Limitações da TIR que deves considerar

  1. Múltiplas soluções possíveis: Projetos com fluxos não convencionais podem ter várias TIR, dificultando a interpretação.

  2. Assume reinvestimento à mesma taxa: A TIR pressupõe que reinvestirás todos os fluxos intermédios à sua própria taxa, o que raramente ocorre na prática.

  3. Problemas com fluxos não convencionais: Se há mudanças de sinal repetidas (negativo-positivo-negativo), a TIR pode não ser calculável ou resultar enganosa.

  4. Dependência da taxa de desconto: Embora a TIR seja calculada internamente, a sua utilidade depende de qual taxa de referência usas para compará-la.
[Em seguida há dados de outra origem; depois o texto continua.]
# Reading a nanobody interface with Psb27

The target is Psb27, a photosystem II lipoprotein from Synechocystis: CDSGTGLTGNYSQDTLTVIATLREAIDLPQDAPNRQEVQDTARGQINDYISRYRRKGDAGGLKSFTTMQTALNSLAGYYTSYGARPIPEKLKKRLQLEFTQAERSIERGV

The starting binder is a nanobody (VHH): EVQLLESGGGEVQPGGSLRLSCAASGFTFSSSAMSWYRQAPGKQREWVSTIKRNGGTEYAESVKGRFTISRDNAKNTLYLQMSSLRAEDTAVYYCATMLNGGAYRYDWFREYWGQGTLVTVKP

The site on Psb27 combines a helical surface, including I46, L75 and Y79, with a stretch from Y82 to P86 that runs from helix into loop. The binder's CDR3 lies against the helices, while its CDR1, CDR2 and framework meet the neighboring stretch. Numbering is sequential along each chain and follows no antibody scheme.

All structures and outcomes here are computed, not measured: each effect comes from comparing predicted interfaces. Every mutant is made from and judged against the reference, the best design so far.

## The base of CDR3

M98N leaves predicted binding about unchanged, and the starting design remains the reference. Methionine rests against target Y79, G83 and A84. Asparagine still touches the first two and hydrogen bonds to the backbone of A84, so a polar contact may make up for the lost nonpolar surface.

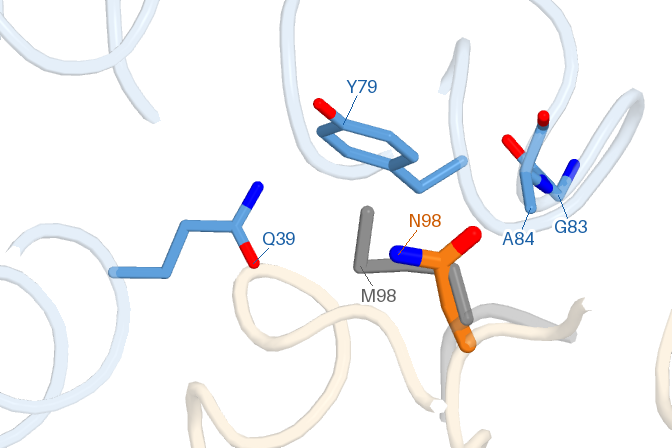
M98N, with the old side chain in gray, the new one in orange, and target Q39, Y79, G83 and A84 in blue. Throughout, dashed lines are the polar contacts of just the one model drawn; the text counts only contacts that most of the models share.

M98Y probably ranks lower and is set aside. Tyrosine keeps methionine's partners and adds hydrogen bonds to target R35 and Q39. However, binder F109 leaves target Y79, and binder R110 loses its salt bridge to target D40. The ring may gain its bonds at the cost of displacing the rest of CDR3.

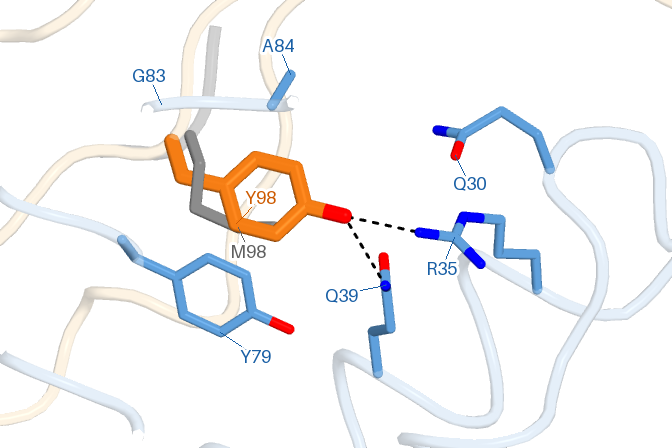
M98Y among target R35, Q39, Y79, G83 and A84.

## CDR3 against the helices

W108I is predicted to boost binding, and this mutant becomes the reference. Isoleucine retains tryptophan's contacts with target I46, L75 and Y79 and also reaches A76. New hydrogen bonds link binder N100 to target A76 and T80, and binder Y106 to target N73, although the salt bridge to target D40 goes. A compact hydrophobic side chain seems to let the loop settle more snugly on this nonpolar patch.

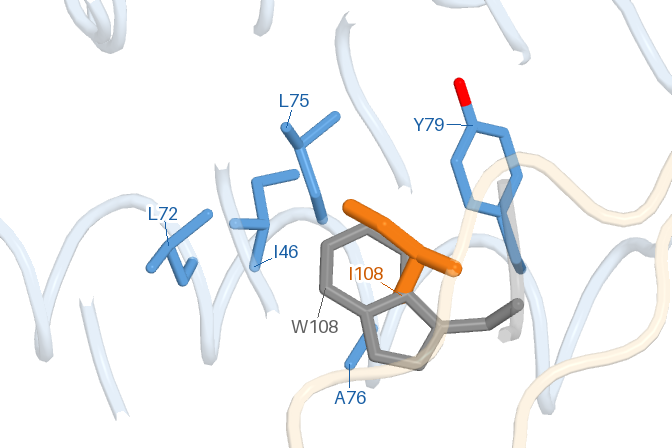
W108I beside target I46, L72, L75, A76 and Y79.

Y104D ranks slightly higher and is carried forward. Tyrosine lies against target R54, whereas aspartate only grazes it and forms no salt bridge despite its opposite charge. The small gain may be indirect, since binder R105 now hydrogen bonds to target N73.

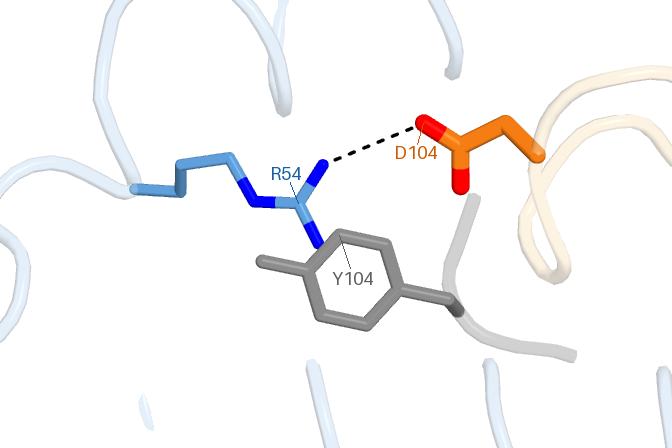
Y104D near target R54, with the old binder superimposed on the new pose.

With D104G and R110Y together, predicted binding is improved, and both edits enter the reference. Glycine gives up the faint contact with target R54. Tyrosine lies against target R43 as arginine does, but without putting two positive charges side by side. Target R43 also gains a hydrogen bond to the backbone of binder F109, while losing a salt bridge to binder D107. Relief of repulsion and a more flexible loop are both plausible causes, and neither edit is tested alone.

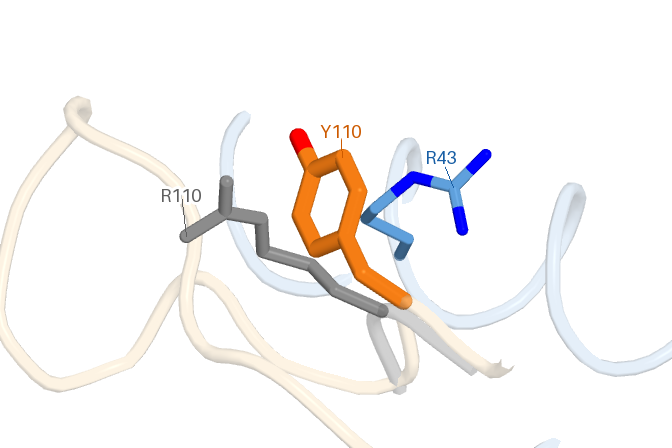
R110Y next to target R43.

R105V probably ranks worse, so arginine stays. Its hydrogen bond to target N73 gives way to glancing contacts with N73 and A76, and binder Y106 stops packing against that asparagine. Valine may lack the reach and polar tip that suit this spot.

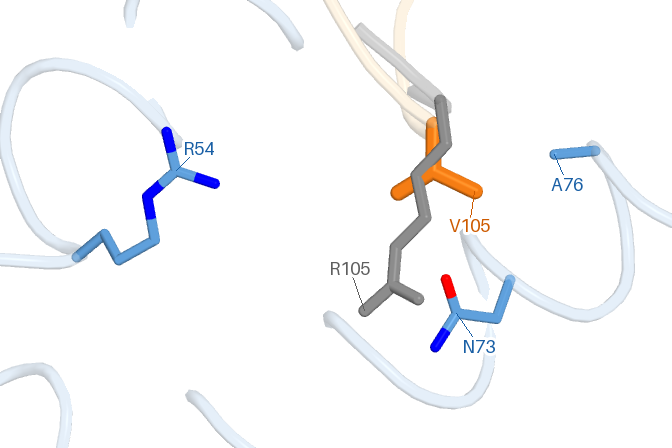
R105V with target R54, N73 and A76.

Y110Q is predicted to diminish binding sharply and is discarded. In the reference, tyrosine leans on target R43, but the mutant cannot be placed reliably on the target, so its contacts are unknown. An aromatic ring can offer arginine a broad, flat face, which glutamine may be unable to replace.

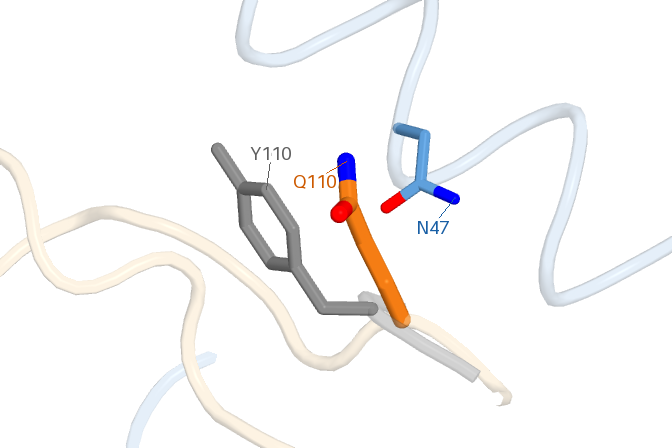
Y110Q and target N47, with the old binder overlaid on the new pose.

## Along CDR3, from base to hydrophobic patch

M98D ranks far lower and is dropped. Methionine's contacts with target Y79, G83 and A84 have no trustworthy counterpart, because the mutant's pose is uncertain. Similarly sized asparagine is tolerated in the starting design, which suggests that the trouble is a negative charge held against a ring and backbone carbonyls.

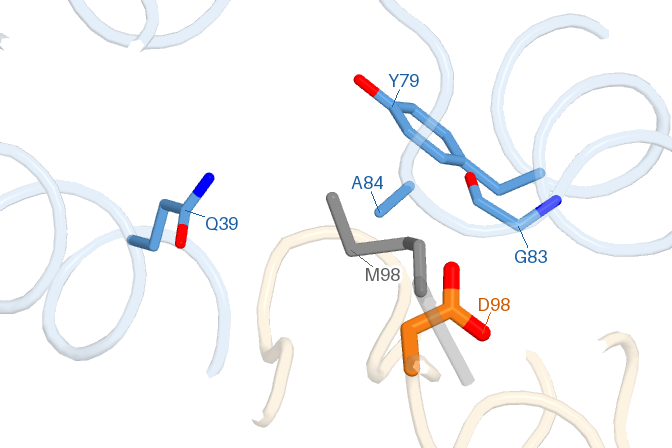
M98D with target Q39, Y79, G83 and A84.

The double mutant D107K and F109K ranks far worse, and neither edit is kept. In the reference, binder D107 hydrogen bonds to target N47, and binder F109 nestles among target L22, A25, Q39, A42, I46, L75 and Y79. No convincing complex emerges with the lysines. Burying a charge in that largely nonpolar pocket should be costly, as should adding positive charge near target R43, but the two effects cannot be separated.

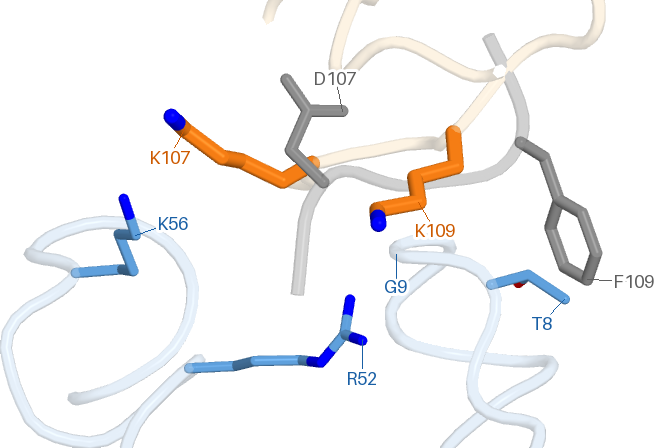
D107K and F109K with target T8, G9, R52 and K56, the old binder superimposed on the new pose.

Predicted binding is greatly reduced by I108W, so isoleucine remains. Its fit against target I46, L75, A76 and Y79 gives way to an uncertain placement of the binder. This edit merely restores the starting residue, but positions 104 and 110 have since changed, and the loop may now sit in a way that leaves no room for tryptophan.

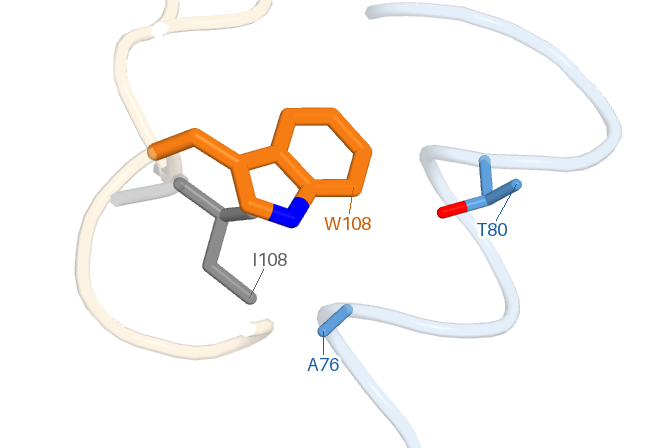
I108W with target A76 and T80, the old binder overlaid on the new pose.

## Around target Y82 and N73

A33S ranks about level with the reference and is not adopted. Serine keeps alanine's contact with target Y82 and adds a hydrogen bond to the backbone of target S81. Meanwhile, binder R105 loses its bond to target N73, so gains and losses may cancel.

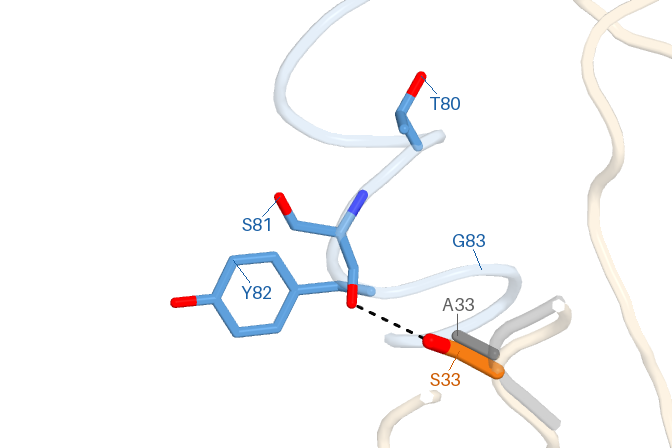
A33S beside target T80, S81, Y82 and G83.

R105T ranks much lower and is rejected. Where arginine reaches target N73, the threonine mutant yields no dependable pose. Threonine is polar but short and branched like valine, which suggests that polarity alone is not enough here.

  5. Não considera adequadamente o valor temporal do dinheiro futuro: A inflação futura pode erodir os rendimentos reais.

A TIR destaca-se em projetos com fluxos uniformes e mudanças mínimas ao longo do tempo, especialmente para comparar investimentos de diferentes magnitudes.

Como selecionar a taxa de desconto correta

A taxa de desconto é o coração do cálculo do VAN. Várias abordagens podem orientar-te:

  • Custo de oportunidade: Qual retorno obterias se investisses numa alternativa semelhante? Usa isso como base.
  • Taxa livre de risco: Os títulos do tesouro oferecem um piso mínimo. Soma um prémio de risco conforme o projeto.
  • Benchmarking setorial: Investiga que taxas de desconto usam outros investidores na tua indústria.
  • Análise de risco: Projetos mais voláteis justificam taxas mais altas.

A experiência e o juízo do investidor são fatores adicionais. Não existe uma resposta “certa” universal; depende do contexto.

O que fazer quando VAN e TIR se contradizem?

Quando os indicadores enviam sinais opostos:

  1. Revisa os teus pressupostos: A taxa de desconto reflete o risco real? As projeções de fluxos são realistas?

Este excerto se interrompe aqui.